**Work order**: Your copy starts at the line containing "## The CDR loops and the target's helices" and ends at the last line below. Copy exactly, without pictures.

**Records contained in a dataset**:

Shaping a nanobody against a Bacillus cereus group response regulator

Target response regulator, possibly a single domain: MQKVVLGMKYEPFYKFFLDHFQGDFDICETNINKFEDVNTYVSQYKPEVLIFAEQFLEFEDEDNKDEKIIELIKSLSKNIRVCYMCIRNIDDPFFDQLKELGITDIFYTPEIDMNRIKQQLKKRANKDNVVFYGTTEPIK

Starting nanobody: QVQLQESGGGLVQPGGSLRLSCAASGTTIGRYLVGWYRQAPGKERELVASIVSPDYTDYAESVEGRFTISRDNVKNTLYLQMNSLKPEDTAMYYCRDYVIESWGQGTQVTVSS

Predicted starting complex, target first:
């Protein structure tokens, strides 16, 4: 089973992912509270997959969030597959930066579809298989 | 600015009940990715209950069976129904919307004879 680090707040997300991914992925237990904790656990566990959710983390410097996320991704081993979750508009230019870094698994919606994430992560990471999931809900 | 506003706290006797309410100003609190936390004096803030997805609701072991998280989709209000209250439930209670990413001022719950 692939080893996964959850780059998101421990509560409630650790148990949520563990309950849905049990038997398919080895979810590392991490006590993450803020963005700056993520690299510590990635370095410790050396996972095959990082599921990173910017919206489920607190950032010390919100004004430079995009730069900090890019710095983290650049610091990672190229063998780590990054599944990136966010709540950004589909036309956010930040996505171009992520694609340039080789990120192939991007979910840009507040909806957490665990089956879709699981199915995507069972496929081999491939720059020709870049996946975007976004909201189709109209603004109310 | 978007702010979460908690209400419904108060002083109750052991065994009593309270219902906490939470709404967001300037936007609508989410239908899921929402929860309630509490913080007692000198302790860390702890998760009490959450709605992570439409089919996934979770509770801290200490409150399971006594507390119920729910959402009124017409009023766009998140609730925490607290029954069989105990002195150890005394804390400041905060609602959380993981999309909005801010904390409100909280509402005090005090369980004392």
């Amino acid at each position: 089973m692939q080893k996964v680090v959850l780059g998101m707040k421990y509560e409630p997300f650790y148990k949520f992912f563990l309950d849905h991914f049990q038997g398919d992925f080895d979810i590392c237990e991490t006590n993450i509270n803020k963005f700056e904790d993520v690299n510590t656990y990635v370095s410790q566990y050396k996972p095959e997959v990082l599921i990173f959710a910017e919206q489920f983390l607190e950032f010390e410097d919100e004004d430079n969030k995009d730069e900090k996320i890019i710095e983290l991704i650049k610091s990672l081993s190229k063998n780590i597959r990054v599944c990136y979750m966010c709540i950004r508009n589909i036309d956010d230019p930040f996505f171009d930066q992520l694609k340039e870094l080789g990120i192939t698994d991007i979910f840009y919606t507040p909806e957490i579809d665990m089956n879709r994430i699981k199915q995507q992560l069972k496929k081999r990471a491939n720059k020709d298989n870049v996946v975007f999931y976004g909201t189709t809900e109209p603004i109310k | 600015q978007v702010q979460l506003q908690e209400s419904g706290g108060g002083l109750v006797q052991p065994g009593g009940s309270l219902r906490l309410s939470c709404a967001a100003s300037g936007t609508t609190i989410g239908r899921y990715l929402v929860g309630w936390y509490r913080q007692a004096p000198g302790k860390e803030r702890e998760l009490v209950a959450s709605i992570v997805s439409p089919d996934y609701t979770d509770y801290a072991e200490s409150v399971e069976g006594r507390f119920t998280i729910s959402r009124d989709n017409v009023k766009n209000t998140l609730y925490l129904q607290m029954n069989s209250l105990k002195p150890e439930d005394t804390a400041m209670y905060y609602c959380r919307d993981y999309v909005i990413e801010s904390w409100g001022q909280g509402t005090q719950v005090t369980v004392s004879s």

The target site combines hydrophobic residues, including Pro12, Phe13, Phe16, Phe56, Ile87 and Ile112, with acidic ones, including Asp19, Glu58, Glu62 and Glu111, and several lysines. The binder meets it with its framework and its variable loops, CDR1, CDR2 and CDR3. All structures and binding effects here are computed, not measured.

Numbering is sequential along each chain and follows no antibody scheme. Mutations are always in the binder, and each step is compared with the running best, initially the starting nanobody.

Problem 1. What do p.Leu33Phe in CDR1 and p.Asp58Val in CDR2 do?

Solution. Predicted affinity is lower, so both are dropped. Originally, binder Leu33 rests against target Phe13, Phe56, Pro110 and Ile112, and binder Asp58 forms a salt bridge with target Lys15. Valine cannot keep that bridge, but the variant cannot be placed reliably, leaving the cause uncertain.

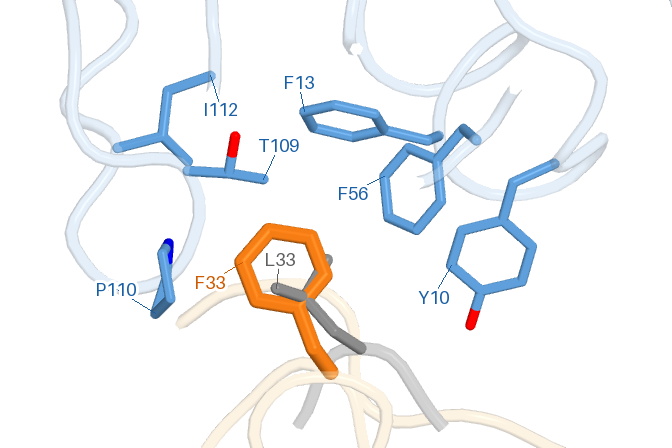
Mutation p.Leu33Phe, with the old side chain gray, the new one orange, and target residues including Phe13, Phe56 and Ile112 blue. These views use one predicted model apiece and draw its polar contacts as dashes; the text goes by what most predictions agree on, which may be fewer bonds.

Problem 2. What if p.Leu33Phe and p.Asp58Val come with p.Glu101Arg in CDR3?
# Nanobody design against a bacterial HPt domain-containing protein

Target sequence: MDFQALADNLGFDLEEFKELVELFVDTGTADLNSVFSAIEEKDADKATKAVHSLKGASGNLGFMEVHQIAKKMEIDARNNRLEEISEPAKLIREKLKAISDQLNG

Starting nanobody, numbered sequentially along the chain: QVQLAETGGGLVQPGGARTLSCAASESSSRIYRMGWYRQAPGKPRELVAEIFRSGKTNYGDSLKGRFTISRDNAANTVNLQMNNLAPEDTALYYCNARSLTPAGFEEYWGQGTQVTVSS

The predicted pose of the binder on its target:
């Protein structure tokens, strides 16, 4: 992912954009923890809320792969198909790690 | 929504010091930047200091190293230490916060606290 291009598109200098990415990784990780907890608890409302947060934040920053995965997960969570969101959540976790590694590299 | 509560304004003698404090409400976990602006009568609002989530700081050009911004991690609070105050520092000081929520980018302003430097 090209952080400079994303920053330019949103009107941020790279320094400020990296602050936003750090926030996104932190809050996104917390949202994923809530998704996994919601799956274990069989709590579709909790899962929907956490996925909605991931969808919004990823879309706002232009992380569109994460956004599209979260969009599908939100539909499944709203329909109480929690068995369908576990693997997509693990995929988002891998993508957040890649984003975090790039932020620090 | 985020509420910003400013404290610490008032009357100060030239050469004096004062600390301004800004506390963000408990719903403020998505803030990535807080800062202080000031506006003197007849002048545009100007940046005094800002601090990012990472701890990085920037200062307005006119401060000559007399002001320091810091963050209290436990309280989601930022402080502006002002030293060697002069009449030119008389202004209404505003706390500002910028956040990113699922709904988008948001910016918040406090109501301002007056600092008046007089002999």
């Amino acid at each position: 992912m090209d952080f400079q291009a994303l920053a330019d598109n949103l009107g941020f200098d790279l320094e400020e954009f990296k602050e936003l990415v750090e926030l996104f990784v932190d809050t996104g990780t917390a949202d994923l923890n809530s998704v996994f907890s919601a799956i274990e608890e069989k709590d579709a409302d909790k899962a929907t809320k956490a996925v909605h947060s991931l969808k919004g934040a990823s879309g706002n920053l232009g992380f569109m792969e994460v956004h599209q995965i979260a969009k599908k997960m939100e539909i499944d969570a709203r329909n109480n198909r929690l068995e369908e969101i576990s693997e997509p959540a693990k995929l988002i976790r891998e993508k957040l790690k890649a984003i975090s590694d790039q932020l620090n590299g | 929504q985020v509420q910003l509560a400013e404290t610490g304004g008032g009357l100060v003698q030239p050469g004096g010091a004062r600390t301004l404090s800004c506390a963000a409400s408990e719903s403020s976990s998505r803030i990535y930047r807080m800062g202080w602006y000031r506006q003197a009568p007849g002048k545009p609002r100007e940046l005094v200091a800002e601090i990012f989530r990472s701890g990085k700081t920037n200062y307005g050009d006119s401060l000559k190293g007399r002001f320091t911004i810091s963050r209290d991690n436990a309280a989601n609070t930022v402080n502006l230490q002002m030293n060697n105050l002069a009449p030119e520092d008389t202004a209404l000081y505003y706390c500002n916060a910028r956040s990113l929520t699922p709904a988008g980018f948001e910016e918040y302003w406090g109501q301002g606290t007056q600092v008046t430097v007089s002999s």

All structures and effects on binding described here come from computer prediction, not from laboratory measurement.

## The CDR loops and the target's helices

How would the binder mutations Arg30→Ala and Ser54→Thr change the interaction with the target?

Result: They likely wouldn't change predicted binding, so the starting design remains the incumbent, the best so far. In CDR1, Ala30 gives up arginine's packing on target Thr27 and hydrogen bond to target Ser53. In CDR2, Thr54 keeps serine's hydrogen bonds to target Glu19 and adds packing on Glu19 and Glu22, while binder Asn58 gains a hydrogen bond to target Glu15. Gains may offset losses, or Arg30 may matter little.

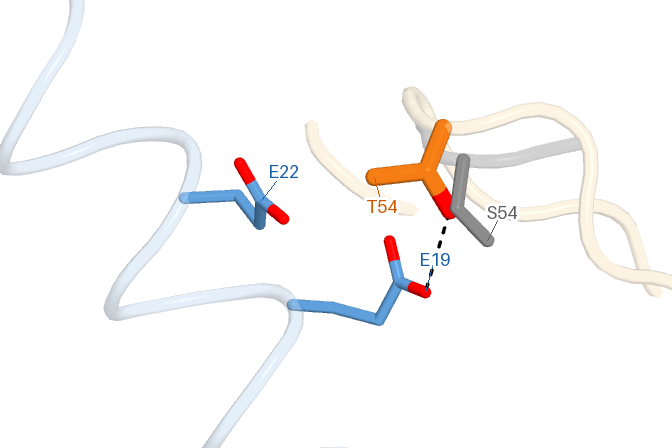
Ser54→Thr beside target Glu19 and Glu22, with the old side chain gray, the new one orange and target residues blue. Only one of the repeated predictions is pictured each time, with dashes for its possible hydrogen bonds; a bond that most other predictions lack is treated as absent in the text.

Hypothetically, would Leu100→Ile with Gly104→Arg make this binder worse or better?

**Task result**:
## The CDR loops and the target's helices

How would the binder mutations Arg30→Ala and Ser54→Thr change the interaction with the target?

Result: They likely wouldn't change predicted binding, so the starting design remains the incumbent, the best so far. In CDR1, Ala30 gives up arginine's packing on target Thr27 and hydrogen bond to target Ser53. In CDR2, Thr54 keeps serine's hydrogen bonds to target Glu19 and adds packing on Glu19 and Glu22, while binder Asn58 gains a hydrogen bond to target Glu15. Gains may offset losses, or Arg30 may matter little.

Ser54→Thr beside target Glu19 and Glu22, with the old side chain gray, the new one orange and target residues blue. Only one of the repeated predictions is pictured each time, with dashes for its possible hydrogen bonds; a bond that most other predictions lack is treated as absent in the text.

Hypothetically, would Leu100→Ile with Gly104→Arg make this binder worse or better?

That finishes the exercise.